About this exercise. Could you print the entries below exactly, starting at the line that contains "VH H32→Y beside target N36, D37 and T38." and stopping after the last one?

Records.
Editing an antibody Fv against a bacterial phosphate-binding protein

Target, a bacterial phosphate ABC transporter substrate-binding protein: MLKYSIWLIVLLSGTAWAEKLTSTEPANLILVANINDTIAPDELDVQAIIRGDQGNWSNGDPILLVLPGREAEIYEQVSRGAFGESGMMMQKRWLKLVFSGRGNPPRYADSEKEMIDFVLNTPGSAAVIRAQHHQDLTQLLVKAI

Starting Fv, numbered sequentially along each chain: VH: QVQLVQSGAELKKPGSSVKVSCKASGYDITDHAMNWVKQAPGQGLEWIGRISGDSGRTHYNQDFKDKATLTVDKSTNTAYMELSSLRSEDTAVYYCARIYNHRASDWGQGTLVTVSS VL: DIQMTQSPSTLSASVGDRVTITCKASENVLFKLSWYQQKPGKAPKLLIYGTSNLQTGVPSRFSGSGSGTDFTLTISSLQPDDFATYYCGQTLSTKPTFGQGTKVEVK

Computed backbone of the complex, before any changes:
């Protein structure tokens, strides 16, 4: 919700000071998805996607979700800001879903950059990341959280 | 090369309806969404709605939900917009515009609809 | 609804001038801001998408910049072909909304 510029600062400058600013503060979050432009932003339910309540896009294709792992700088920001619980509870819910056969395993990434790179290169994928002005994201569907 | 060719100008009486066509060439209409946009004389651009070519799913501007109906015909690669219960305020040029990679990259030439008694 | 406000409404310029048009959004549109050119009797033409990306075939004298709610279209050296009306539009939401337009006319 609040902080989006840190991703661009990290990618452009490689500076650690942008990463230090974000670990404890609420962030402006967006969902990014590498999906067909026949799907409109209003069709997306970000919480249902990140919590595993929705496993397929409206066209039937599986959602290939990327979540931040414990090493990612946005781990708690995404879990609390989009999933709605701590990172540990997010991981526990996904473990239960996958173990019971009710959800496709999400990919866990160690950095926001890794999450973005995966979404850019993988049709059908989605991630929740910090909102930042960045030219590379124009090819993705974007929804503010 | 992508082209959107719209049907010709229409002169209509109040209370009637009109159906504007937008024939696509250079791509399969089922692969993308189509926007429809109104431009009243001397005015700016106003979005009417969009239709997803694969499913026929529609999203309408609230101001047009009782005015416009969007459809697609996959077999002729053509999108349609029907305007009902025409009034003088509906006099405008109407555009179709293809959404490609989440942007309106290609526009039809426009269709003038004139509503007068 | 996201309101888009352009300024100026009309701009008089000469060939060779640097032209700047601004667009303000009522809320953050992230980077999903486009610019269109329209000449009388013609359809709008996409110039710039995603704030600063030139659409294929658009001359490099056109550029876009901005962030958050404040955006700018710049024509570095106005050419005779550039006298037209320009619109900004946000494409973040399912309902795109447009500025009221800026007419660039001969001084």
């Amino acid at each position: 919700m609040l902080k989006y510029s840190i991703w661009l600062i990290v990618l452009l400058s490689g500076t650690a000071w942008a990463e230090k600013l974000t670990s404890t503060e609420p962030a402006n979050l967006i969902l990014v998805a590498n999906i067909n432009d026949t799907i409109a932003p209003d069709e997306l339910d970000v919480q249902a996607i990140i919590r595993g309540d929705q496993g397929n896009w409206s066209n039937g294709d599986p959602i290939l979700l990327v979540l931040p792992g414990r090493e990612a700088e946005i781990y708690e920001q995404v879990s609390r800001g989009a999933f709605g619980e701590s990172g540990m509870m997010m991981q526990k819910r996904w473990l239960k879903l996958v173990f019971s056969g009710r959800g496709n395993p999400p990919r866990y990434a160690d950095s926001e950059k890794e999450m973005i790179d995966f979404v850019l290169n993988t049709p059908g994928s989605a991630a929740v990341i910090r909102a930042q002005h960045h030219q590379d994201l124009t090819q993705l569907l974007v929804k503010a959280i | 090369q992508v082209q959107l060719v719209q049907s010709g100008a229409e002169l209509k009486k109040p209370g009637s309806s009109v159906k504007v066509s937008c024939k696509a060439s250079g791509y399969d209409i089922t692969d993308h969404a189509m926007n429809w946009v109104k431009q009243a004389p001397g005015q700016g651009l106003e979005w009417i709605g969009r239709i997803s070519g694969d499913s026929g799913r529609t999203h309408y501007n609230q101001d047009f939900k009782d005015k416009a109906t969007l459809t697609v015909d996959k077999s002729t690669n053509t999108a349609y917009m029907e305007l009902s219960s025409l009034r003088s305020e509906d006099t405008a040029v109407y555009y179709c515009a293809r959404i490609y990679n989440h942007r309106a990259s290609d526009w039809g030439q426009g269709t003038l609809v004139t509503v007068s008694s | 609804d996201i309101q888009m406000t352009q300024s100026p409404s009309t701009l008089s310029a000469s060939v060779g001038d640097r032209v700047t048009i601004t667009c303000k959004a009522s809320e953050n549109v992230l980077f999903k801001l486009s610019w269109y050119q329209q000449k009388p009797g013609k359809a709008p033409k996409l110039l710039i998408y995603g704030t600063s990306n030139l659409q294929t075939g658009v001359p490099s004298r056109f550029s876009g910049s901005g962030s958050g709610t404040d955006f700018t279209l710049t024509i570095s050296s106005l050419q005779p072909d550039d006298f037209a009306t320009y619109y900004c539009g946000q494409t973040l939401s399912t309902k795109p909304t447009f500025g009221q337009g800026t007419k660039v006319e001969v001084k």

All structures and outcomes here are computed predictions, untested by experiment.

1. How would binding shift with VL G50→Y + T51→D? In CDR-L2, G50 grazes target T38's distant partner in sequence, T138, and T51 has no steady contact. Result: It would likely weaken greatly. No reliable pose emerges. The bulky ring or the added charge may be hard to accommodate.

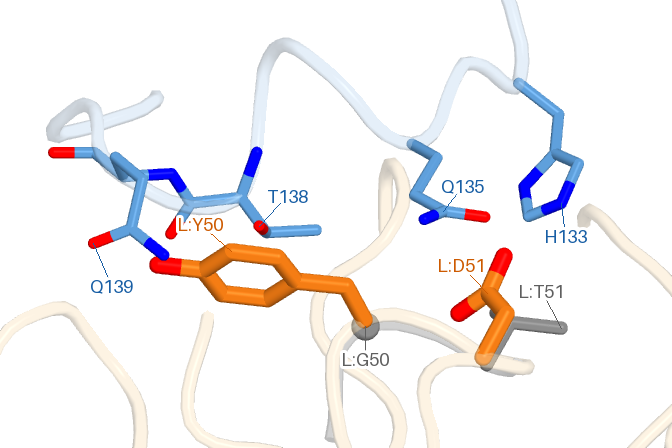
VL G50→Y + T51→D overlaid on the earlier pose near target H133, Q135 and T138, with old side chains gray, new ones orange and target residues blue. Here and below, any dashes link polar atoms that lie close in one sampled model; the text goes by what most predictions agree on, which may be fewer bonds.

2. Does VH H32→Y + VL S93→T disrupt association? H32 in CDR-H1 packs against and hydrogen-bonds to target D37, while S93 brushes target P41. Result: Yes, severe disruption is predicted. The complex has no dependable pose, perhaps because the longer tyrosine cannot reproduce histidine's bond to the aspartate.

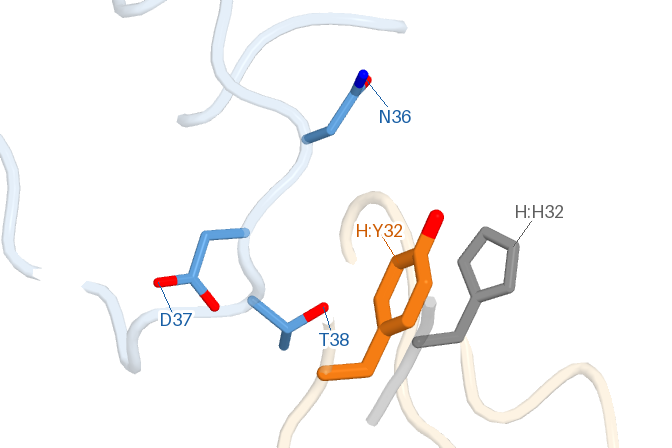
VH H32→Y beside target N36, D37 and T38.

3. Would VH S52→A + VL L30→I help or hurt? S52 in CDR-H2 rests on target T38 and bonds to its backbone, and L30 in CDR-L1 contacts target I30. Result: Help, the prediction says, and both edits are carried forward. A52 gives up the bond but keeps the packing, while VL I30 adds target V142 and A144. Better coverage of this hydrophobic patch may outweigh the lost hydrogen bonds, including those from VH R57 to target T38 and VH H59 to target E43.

Response box.
VH H32→Y beside target N36, D37 and T38.

3. Would VH S52→A + VL L30→I help or hurt? S52 in CDR-H2 rests on target T38 and bonds to its backbone, and L30 in CDR-L1 contacts target I30. Result: Help, the prediction says, and both edits are carried forward. A52 gives up the bond but keeps the packing, while VL I30 adds target V142 and A144. Better coverage of this hydrophobic patch may outweigh the lost hydrogen bonds, including those from VH R57 to target T38 and VH H59 to target E43.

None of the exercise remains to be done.